On April 13, 1975, a group of Christian militiamen opened fire on a bus full of Palestinian refugees, killing all its passengers and initiating a chain of deadly battles between Christian nationalists and the PLO and its leftist and Muslim allies.
I was six years old when Lebanon’s civil war started. During the “events,” as they were referred to, which preceded even the bus massacre, my mother survived a bullet fragment to her head. It was not long until my parents made the decision to leave Lebanon for a few days in the hope that the situation would soon improve. Little did I know that the fighting would continue for 15 years and that my parents’ choice to leave would determine the rest of my life. I grew up between Cairo, Paris and London, moving back to Lebanon only in 1994, when the country was in the early stages of a long process of recovery and reconstruction.
The Arab Image Foundation (AIF) was founded in 1997, contributing to a broader movement to foster cultural memory and critical analysis in the Middle East by discovering and preserving the photographic heritage of the region. For me, becoming a member of the AIF at the moment of its inception was also part of a personal journey of reconnecting with my origins. Stepping into the past to collect archival images was an instinctive undertaking in the face of precarious post war times. I felt drawn to these images documenting a history that was contested and raw—still in the making.

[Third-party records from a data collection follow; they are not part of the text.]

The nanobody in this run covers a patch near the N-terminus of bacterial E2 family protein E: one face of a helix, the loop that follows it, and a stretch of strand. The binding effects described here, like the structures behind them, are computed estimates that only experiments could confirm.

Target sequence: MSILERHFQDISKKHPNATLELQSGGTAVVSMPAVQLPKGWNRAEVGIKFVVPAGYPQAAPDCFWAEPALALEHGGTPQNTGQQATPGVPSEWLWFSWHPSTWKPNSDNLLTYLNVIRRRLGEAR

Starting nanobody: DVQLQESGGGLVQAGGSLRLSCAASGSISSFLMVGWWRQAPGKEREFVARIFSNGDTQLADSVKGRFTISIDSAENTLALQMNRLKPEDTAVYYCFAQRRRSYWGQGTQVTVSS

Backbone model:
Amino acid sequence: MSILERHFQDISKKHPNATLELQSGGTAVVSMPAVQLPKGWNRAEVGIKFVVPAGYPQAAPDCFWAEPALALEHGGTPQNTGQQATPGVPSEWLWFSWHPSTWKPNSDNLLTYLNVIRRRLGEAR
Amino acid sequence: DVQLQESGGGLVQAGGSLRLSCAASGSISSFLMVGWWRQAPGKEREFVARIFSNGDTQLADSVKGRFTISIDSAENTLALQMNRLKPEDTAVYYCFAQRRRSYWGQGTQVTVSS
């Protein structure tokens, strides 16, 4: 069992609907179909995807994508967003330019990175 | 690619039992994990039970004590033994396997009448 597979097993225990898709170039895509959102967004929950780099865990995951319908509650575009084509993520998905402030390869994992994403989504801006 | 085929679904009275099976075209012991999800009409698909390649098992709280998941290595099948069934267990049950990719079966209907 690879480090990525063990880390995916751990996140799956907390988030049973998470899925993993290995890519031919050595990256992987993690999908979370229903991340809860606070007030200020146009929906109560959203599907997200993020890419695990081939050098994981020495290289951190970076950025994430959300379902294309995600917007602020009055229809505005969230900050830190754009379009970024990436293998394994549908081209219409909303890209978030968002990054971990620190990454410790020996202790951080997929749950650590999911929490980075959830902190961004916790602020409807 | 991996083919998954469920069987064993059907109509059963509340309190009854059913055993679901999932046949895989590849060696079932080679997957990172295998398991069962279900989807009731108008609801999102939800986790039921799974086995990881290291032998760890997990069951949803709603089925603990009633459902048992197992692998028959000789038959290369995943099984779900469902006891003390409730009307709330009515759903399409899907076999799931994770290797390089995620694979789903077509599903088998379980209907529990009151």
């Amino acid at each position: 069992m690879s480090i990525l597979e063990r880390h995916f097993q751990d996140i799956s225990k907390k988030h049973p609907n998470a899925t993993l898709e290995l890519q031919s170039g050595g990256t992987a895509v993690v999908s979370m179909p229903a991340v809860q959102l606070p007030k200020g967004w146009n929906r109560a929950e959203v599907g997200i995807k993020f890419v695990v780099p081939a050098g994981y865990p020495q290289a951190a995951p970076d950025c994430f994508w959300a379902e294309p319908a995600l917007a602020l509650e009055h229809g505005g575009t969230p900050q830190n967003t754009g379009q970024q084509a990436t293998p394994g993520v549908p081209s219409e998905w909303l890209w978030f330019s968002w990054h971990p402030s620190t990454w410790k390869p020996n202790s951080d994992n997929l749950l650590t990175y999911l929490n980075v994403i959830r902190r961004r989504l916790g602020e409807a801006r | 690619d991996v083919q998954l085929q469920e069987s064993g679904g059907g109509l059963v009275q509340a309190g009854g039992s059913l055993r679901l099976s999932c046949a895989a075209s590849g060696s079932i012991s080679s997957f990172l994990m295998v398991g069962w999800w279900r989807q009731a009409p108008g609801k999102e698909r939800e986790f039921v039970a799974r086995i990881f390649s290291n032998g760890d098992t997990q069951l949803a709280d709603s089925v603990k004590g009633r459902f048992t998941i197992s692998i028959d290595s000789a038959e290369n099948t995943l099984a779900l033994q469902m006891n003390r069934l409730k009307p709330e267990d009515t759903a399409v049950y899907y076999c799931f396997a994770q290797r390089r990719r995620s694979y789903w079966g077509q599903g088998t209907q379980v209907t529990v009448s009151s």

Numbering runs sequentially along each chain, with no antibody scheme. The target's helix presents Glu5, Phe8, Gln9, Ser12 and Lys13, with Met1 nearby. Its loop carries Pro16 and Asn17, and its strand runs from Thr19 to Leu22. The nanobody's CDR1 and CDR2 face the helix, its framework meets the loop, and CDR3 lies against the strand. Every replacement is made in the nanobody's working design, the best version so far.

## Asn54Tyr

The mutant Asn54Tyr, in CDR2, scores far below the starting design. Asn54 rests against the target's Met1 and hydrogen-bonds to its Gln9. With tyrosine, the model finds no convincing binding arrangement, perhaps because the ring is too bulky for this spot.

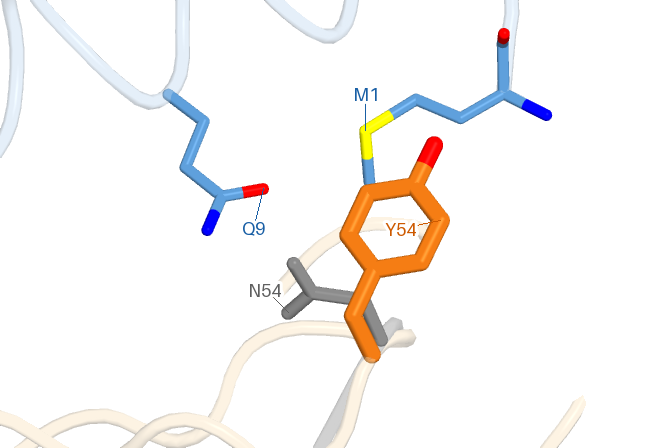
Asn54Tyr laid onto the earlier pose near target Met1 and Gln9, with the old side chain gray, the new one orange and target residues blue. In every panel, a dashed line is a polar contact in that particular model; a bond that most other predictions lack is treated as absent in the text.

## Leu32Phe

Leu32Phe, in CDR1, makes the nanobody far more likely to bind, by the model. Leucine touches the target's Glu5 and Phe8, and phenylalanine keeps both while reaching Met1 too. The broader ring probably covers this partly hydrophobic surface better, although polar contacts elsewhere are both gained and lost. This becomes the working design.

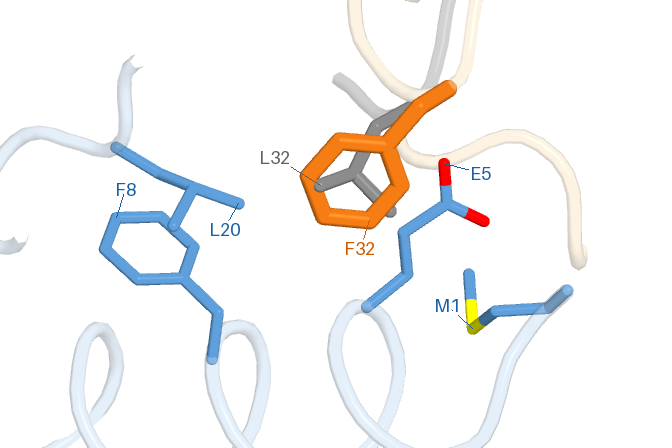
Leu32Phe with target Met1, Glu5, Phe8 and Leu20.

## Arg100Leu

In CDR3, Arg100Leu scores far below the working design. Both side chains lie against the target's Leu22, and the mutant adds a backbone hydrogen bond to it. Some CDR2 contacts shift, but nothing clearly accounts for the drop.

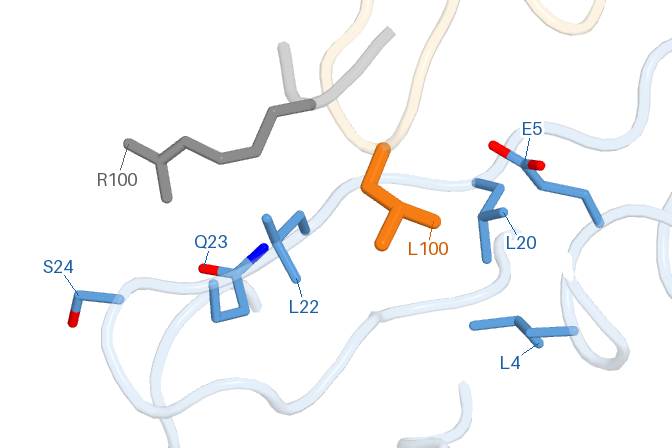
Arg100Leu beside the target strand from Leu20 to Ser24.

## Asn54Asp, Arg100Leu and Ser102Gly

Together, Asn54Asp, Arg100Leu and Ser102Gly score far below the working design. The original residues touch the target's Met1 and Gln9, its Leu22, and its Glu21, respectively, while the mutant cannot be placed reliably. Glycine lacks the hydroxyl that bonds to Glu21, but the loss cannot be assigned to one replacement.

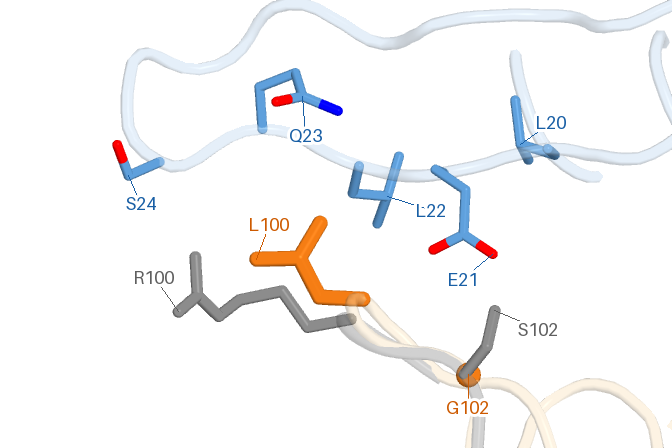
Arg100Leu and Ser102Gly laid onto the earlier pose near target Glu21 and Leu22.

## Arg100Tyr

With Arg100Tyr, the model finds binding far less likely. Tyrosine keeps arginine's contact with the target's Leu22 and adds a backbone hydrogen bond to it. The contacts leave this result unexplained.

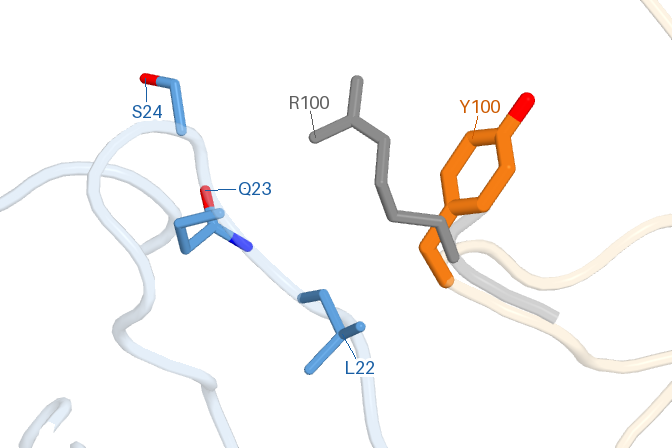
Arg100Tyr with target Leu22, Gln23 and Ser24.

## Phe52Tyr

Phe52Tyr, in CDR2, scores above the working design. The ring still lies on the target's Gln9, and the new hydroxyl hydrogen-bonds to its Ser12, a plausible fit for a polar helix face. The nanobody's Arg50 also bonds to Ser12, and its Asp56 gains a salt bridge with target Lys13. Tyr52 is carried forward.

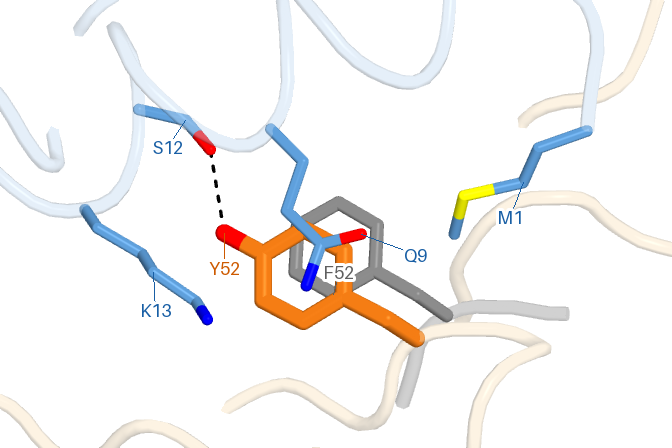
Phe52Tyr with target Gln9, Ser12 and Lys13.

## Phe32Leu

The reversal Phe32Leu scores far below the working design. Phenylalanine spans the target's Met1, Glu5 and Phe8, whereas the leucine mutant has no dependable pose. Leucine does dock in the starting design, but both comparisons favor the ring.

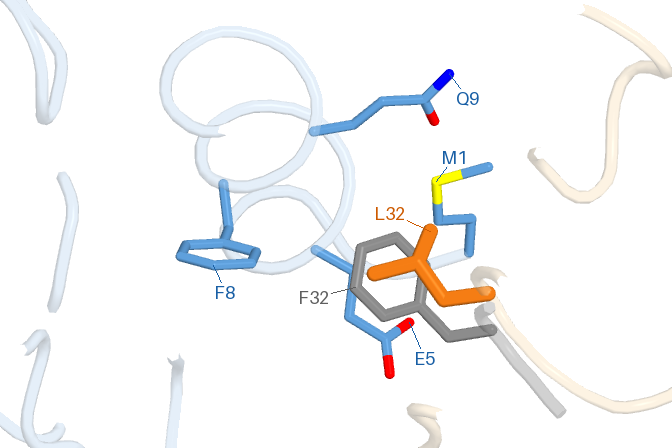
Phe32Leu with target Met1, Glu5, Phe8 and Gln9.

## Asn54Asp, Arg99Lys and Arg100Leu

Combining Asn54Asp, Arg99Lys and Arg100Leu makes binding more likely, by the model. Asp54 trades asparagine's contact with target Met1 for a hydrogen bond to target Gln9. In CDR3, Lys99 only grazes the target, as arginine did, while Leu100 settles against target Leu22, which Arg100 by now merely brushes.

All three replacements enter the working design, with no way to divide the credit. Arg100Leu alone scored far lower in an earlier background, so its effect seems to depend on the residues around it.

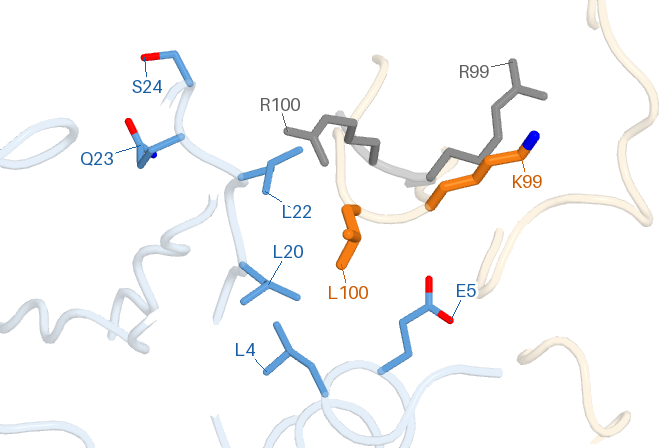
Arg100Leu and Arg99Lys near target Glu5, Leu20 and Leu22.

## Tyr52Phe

One day in 2005 a massive truck bomb from a passing motorcade exploded underneath Starco, an iconic building in downtown Beirut where the AIF was located. Although the archive’s office was on the top floor, its windows were shattered to pieces while the then-director, Zeina Arida, and her assistants were working. Rafik Hariri, the former prime minister, had just been assassinated.
Hariri’s assassination and the events that followed reminded me that our efforts to archive aspects of Arab history, including the Lebanese civil war, were not a straightforward task. The material damage to our office revealed the vulnerability of our collection and suggested that the civil war was not really over.

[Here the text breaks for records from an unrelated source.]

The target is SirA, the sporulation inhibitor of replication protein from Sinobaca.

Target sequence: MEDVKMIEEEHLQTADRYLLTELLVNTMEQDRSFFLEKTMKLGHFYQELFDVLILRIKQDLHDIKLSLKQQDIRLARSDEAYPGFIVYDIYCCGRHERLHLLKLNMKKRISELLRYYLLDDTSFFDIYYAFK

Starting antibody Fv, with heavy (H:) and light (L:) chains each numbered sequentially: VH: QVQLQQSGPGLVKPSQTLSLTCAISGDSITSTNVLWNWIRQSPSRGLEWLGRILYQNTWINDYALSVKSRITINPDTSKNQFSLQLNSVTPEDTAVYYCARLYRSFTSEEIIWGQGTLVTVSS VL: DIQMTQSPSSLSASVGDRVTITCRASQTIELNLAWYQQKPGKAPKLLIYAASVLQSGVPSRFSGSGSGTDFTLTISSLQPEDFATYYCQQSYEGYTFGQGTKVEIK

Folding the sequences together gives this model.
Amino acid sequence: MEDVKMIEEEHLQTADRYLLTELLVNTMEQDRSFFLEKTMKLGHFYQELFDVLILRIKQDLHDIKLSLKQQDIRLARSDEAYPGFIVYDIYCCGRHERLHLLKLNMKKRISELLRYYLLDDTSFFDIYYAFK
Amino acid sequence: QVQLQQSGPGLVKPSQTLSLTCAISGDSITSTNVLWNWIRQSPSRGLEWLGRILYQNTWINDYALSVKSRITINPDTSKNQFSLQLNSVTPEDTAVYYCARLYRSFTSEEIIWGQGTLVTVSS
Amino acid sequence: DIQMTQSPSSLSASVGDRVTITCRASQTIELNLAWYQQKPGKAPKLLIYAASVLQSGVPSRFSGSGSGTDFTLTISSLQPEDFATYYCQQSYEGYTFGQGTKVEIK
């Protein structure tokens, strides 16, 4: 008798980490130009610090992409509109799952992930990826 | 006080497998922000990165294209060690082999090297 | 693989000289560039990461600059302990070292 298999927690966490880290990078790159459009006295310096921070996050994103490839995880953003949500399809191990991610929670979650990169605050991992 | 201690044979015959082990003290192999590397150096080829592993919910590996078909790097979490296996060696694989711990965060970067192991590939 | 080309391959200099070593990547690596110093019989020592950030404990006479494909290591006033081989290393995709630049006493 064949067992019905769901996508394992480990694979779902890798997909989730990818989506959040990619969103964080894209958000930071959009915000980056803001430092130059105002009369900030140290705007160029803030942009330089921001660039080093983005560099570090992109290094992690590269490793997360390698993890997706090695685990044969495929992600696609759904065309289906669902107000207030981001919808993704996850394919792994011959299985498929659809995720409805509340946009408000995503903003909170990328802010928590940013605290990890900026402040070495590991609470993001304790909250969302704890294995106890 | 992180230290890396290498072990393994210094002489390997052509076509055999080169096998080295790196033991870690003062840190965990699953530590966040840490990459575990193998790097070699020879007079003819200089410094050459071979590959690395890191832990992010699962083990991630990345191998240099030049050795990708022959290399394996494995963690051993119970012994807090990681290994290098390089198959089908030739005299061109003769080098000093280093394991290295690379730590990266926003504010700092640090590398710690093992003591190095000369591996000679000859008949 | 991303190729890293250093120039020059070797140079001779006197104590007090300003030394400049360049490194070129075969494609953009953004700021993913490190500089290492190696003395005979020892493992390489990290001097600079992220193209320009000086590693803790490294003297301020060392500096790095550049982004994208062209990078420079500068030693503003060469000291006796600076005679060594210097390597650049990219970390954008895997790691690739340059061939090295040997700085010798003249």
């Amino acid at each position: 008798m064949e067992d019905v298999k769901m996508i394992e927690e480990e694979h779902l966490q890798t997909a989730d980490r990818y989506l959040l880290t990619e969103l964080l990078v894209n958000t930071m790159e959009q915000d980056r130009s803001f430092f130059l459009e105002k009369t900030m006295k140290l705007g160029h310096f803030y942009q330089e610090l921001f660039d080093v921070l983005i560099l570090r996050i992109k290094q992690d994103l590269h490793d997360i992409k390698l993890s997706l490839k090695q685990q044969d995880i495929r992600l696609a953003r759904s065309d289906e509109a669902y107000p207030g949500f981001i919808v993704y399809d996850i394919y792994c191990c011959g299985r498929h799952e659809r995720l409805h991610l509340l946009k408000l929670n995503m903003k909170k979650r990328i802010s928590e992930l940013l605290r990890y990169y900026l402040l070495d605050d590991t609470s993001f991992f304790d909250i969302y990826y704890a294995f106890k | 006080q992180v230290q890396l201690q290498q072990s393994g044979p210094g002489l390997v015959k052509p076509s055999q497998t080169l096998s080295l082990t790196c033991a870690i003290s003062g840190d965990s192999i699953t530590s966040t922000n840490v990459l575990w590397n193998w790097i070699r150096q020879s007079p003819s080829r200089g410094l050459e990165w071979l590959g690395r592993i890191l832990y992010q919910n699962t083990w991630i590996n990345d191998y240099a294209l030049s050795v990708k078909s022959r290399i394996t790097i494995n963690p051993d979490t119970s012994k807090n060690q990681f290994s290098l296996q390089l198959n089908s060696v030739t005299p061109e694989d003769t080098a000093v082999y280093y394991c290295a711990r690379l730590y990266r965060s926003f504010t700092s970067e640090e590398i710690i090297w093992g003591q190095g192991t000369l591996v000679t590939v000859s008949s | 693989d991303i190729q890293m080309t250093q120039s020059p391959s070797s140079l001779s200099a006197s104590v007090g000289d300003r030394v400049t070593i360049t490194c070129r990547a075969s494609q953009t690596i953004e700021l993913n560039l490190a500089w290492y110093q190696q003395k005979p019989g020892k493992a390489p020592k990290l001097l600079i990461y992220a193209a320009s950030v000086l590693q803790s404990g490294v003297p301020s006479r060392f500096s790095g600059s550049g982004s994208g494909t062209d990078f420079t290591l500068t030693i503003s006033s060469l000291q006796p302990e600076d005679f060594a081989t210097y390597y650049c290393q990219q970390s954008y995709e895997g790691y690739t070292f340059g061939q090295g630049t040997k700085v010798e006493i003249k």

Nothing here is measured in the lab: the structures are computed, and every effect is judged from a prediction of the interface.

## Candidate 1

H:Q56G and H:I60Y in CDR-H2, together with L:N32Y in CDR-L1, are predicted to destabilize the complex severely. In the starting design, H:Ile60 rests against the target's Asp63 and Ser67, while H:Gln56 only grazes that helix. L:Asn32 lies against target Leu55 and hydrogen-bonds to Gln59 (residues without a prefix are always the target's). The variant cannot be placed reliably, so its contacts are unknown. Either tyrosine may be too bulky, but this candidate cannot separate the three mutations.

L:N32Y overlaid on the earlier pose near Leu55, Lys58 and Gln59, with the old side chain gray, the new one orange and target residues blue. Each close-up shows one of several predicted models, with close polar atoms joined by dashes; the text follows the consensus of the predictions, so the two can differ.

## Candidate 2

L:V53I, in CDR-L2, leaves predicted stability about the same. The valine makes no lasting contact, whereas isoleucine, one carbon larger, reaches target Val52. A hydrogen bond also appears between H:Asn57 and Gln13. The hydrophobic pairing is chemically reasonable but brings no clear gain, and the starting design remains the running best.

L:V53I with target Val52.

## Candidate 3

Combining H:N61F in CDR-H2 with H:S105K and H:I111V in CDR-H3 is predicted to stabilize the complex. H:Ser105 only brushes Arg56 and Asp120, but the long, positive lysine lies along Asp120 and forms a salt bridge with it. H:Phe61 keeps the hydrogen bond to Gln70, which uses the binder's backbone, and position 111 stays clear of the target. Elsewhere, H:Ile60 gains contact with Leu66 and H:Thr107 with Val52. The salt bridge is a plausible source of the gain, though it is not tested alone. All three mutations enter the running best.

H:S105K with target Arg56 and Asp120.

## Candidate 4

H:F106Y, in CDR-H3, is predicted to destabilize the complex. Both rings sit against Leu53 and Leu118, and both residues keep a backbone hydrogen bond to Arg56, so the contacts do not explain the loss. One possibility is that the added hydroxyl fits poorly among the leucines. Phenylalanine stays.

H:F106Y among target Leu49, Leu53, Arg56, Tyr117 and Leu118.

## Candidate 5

For many years mounted studio photographs portraying Palestinian resistance fighters greeted visitors at the entrance of the AIF’s office. Palestinians played a significant and too often forgotten role in the early days of the Lebanese civil war. To me, these images of fedayeen were emblematic of the visual culture that often served to frame an ideologically fractured Arab world, giving form to its various political factions, cultural identities and currents of self-determination. These black-and-white prints of fighters, an integral part of my experience of the AIF, were quintessential images of the past. Or so I thought. After Hariri’s assassination I looked at them differently. They reflected the need to think of the war as a series of ongoing conflicts rather than as a closed chapter of a recent past.

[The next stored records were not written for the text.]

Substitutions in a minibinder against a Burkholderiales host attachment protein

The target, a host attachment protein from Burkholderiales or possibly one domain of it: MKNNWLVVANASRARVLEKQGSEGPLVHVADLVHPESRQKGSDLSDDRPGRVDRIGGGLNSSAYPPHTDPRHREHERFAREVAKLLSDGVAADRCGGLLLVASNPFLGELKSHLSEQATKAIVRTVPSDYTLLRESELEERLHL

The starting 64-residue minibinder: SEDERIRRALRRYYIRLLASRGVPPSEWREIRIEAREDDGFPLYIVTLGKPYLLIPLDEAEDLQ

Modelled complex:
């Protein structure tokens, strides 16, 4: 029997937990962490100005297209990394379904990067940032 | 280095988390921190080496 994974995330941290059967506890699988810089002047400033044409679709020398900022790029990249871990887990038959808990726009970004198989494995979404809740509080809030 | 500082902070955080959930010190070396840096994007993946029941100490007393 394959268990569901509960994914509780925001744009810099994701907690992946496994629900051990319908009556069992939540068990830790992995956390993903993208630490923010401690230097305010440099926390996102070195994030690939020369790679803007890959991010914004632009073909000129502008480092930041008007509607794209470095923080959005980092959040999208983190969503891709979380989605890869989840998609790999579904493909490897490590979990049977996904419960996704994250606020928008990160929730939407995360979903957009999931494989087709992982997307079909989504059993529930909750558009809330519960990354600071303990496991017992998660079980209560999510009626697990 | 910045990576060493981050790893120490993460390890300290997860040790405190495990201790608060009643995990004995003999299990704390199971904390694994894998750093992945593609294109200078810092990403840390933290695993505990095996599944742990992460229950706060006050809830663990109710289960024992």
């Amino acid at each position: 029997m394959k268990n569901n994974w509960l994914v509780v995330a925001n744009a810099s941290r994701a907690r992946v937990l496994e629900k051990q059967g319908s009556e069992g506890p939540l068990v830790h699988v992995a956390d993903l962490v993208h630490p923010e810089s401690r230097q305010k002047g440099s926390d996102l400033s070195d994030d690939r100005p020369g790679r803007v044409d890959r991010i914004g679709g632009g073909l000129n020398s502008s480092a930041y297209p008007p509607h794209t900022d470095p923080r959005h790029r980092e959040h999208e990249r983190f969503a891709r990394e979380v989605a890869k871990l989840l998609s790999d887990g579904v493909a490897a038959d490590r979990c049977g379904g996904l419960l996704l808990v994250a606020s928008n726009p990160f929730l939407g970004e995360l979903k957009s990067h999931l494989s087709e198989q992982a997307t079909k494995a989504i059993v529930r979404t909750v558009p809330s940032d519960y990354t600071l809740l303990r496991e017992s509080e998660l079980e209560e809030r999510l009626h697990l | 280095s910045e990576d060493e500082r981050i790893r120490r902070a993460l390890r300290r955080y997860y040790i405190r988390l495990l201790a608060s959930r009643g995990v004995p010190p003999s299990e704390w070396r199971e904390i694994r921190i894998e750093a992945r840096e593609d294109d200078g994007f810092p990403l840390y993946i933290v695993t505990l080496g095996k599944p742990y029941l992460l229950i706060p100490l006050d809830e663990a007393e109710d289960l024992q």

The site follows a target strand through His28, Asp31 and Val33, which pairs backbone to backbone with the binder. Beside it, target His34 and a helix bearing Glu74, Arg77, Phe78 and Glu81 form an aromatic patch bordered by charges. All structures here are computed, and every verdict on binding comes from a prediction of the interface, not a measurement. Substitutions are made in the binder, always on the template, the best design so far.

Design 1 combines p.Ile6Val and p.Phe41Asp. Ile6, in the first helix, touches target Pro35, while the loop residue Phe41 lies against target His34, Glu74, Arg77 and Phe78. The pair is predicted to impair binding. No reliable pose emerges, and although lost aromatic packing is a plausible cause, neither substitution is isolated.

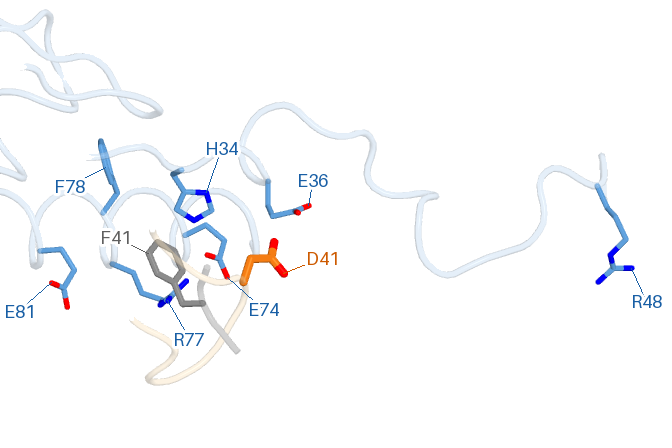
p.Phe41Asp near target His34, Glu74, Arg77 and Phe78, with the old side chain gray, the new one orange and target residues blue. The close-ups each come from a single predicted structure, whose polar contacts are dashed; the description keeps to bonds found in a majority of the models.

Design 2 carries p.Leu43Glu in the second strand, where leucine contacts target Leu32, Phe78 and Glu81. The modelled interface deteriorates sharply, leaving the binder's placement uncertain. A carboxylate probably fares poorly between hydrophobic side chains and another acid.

Indeed, since the AIF was founded nearly two decades ago, it has been the organization’s policy to build a collection through artists’ research projects so that the images remain singular, never resolving into a fixed identity, temporality or ideological representation. The idiosyncratic collection that has resulted, which is multifaceted enough to contain archetypal images of war and resistance alongside vernacular photography and often humorous portraits, counters the West’s orientalist visions of the region and Arab nationalist clichés alike.
Photographs from the AIF’s collection infuse many of my own photo-collages and installations. In early 2006, as I was researching the iconography and social construction of paradise (and its loss), I selected portraits from the 1996 Qana massacre, in which more than a hundred Lebanese civilians were killed by Israeli shelling. The photos of the victims were cut and pasted by their loved ones onto landscapes of natural beauty, with waterfalls and mountains, and enshrined in golden frames. They seemed to answer my quest perfectly.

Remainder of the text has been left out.